Taking snapshots of probe data

Snapshots are not only powerful in mapping student learning with models, but also for determining how students interpret graphs during real-time data collection. In our Information Technology in Science Instruction4 (ITSI) activities, students use snapshots to capture their work with probeware.


Figure 3. Snapshot Gallery showing
thumbnails of each snapshot
taken by the student.

Having students document their work provides a chance for students to begin the process of defending and refining their work to present to their peers and teacher. While collecting data with a probe, the student should retest and refine her experimental procedure by performing a series of collections. This continuing process of review and modification is important and minimizes the influence of individual bias by requiring that experimental results be reproducible. In other words, students do science as real scientists.


Figure 4. In “Heating by Hitting,” students
measure the energy (as heat)
after a weight collides with a lump of clay.

In one ITSI activity, “Heating by Hitting,,” students study how energy is conserved during a collision. Students embed a fast-response temperature sensor into a lump of clay and use a weight to smash into the clay (figure 4).
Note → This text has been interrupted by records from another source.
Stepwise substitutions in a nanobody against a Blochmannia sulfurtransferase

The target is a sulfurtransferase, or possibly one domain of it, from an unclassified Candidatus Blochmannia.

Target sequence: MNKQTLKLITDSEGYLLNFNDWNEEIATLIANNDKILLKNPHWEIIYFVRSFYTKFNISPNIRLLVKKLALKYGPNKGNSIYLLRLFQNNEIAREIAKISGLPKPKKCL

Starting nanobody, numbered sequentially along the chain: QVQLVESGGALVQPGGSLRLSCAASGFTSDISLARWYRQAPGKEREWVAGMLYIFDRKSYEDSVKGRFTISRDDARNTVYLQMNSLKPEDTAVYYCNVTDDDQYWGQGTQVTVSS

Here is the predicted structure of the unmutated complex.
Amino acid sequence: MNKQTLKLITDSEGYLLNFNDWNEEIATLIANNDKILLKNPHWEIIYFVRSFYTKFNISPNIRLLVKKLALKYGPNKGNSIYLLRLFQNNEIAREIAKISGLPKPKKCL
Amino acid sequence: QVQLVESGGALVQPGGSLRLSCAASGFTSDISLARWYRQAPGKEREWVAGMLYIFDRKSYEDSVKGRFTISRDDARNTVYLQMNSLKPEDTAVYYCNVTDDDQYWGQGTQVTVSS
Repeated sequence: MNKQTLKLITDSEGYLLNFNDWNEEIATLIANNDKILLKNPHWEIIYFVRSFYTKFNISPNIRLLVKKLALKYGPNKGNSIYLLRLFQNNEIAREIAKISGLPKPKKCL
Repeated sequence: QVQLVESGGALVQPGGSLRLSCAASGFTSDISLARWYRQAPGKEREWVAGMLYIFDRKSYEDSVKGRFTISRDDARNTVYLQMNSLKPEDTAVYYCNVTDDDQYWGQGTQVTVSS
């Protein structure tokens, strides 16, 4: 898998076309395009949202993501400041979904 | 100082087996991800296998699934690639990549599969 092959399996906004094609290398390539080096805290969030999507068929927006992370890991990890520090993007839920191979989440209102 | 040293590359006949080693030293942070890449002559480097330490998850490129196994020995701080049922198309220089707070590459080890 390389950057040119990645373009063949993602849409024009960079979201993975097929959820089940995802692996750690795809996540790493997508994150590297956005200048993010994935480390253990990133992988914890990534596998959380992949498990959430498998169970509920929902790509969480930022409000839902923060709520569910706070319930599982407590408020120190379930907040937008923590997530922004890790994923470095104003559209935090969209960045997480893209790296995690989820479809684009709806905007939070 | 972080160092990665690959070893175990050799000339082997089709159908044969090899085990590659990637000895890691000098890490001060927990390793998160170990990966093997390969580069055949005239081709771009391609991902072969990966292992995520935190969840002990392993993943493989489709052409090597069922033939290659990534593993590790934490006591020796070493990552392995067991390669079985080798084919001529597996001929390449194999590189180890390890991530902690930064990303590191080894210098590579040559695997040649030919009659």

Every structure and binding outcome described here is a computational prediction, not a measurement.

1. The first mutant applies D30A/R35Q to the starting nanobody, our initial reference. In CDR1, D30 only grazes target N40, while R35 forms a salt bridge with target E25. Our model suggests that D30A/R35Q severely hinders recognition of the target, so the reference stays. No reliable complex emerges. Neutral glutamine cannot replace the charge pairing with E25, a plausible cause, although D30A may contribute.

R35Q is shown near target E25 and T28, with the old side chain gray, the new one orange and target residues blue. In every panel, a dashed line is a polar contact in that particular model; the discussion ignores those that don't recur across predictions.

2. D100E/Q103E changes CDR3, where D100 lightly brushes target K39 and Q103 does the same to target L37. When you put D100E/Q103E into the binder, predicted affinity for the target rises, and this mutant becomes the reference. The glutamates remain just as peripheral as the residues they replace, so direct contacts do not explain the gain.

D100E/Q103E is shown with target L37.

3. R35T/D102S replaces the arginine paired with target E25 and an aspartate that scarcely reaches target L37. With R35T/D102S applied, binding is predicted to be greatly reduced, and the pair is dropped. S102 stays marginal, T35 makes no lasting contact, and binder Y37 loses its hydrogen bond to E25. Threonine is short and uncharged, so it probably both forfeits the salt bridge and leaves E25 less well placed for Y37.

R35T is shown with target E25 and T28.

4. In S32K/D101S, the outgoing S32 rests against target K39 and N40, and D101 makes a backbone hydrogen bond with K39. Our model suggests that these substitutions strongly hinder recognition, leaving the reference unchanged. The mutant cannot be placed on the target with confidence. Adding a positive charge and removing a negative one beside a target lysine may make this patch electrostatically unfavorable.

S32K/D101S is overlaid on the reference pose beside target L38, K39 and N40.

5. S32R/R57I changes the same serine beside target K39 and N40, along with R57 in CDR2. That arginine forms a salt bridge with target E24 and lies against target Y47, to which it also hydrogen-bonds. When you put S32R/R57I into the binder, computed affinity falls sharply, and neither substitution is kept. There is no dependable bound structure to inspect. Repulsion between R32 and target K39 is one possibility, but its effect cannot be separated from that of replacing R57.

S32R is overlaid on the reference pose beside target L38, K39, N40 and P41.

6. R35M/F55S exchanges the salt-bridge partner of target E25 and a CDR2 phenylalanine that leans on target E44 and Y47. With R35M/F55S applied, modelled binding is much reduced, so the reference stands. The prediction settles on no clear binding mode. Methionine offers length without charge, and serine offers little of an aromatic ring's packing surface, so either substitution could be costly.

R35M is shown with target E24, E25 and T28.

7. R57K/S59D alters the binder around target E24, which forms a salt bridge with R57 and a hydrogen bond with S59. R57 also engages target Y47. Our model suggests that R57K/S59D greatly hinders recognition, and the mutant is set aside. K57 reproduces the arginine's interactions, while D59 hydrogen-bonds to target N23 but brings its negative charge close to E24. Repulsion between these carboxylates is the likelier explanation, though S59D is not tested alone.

Theoretically, if the weight stopped moving when it hit the clay, all of the energy of the weight would end up as heat in the clay. Students are asked to calculate the gravitational potential energy of the weight. After hitting the clay with the weight five times, students calculate the amount of heat energy gained by the clay per hit by using the temperature change registered on the graph. Students are asked how these two amounts of energy compare. They are encouraged to repeat their procedure and aim to have the energy transfer happen with as little energy loss as possible. Students use the Snapshot tool to document their various attempts, which might include attaching the clay to a different surface, perfecting the swing of the weight, or changing the amount of clay (figure 5).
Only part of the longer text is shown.